Simon’s Rock Faculty Forum Lecture Series
The first Simon’s Rock Faculty Forum lecture “Orientalism and Eroticism in 19th-Century Art” will be held on Monday, September 26, in Blodgett House at 4:00 p.m. During the talk, Professor of Art History Joan DelPlato will read from her new book, Orientalism, Eroticism and Modern Visuality in Global Cultures. The book, an edited volume of eight papers written by internationally acclaimed art historians, was published this past spring by Routledge and co-edited with Julie Codell of Arizona State University. The lecture is free and open to the public.
Throughout the talk, Joan will use some of the many images in the book to illuminate its themes. “This new book has two overlapping themes. One is ‘orientalism,’ the cultural notions of Middle Eastern and Asian peoples as represented in painting, sculpture, and prints in the long 19th century,” she says. “The book asks its readers to rethink those orientalist ideas in the context of our 21st-century world, which is deeply and dangerously divided.”
The second, intertwined theme of the book, is eroticism in art. “Such orientalist views can be especially harmful when they are given an erotic charge,” she explains. “The nude, indolent woman living in a harem is one of the most popular tropes in 19th century art of England, France, and the U.S.”
Joan’s first book, Multiple Wives, Multiple Pleasures: Representing the Harem, 1800-1875 (Fairleigh Dickinson University Press, 2002), was devoted exclusively to the theme of the harem in art. “We think we know what a sexy or erotic artwork is when we see and experience it, but the studies in Orientalism, Eroticism and Modern Visualities in Global Cultures show how these are not self-evident concepts, and that they can operate at deeper levels of the human psyche,” Joan reveals. “Yet these also have political implications. So these are multivalent artworks—having different meanings for different viewers. When eroticized images are imbued with recycled clichés of the ‘exotic’ you have a complex mixture.”

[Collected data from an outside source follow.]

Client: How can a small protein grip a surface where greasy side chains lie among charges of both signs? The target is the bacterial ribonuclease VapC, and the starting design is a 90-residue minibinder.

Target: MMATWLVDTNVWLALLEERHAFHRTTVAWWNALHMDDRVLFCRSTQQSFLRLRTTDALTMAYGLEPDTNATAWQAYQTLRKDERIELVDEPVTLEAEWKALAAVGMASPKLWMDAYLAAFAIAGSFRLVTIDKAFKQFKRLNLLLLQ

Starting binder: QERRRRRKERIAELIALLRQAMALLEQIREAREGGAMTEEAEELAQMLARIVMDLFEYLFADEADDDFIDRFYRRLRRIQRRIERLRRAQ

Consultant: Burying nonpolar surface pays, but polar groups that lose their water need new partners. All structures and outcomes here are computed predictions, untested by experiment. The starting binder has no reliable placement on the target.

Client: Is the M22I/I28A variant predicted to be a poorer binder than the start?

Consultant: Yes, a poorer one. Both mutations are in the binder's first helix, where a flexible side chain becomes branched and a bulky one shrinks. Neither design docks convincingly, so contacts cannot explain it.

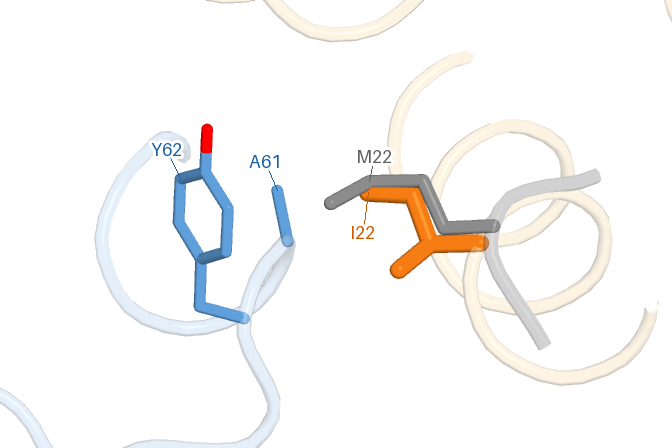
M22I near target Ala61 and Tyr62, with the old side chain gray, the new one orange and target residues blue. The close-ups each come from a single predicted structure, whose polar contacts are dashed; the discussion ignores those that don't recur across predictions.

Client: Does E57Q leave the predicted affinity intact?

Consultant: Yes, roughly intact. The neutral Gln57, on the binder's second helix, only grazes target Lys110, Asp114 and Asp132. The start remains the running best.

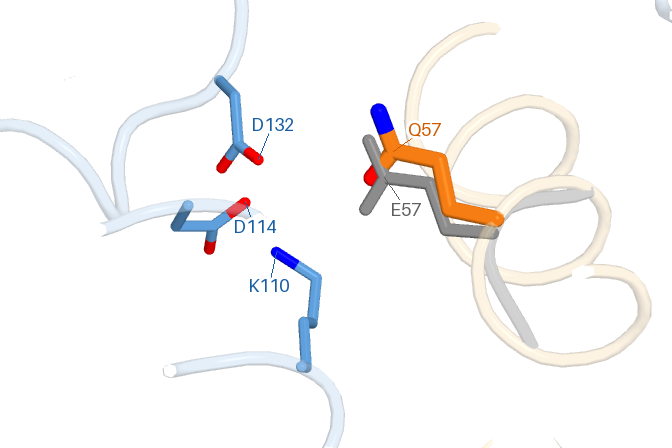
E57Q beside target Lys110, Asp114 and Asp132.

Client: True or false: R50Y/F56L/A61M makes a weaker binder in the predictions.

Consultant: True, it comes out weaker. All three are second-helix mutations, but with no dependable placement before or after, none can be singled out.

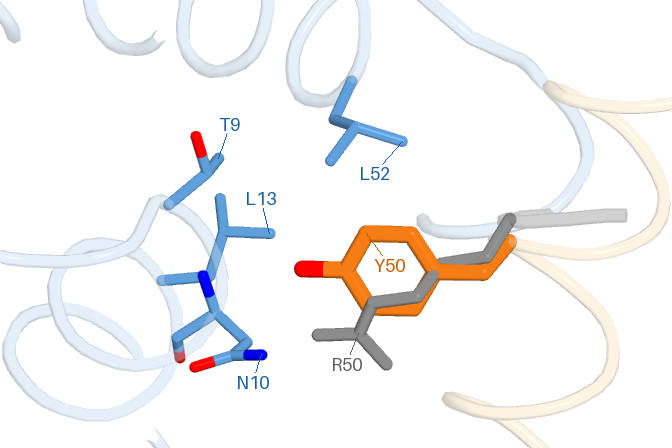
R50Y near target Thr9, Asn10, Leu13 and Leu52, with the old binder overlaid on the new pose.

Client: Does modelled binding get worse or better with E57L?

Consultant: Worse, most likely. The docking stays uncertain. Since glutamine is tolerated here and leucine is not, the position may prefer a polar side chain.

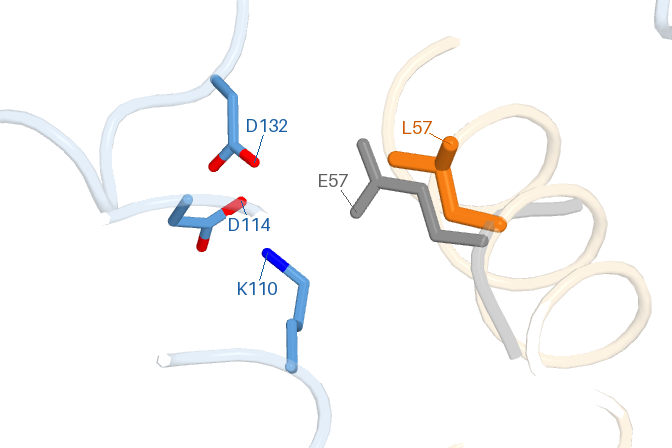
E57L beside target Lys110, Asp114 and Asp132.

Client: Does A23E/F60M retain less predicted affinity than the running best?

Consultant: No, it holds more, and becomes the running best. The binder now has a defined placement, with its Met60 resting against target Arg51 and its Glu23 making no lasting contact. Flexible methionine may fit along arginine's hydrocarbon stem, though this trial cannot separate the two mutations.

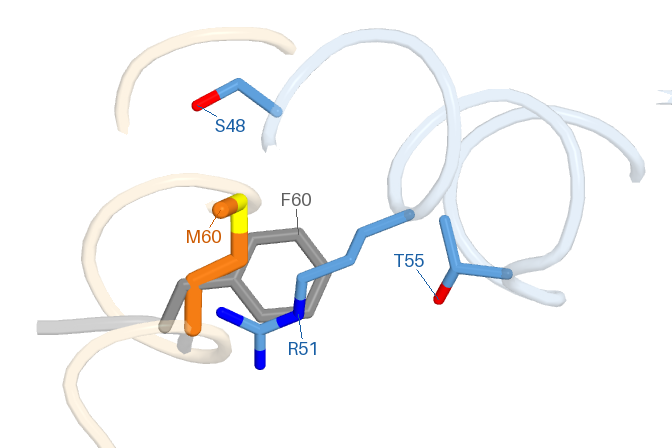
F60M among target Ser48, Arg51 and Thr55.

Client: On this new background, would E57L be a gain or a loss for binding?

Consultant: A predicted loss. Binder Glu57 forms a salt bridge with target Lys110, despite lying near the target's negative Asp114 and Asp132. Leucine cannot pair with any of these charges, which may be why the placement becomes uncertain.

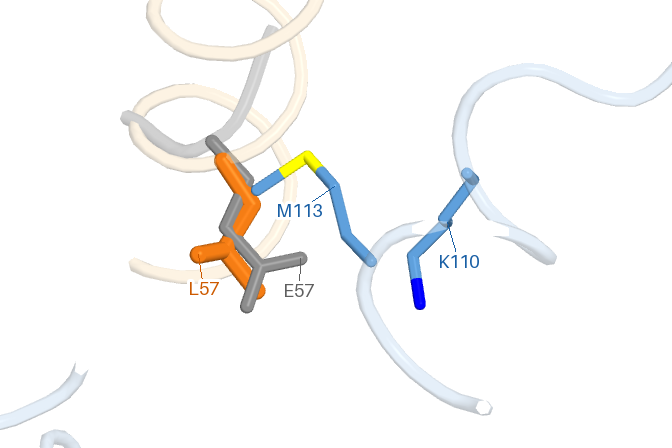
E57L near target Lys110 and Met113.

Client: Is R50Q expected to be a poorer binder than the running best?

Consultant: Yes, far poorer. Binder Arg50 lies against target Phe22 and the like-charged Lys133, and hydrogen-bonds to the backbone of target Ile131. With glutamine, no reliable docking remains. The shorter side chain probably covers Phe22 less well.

The author first became interested in the harem image while in graduate school “I realize now, in part, because I grew up in a large, traditional Italian-Polish-Catholic American family of six girls and two boys.” Joan adds, “In that mostly gynocentric household I came to empathize with some of the family dynamics of living with mostly women, as typically happens in a real harem.”
Since her first book was written, Joan notes the enormous changes in scholarly thinking about the intersections of orientalism and eroticism. Oriental erotics plays out differently for varieties of genders, geographies, ethnicities, and religions. Most notably, recent studies show how indigenous artists themselves created “oriental” and “erotic” images for their own purposes, often to demonstrate their cultural modernity. Scholars in this edited volume explore art of India, Algeria, Morocco, Turkey, and Circassia (formerly in the Soviet Union), as well as Britain, France, and the United States in the 19th century as modernism was developing, though in distinctive ways, in select global cultures.
Joan has been a professor of art history at Simon’s Rock since 1987. She earned her BA from University of Buffalo and her MA and PhD from UCLA.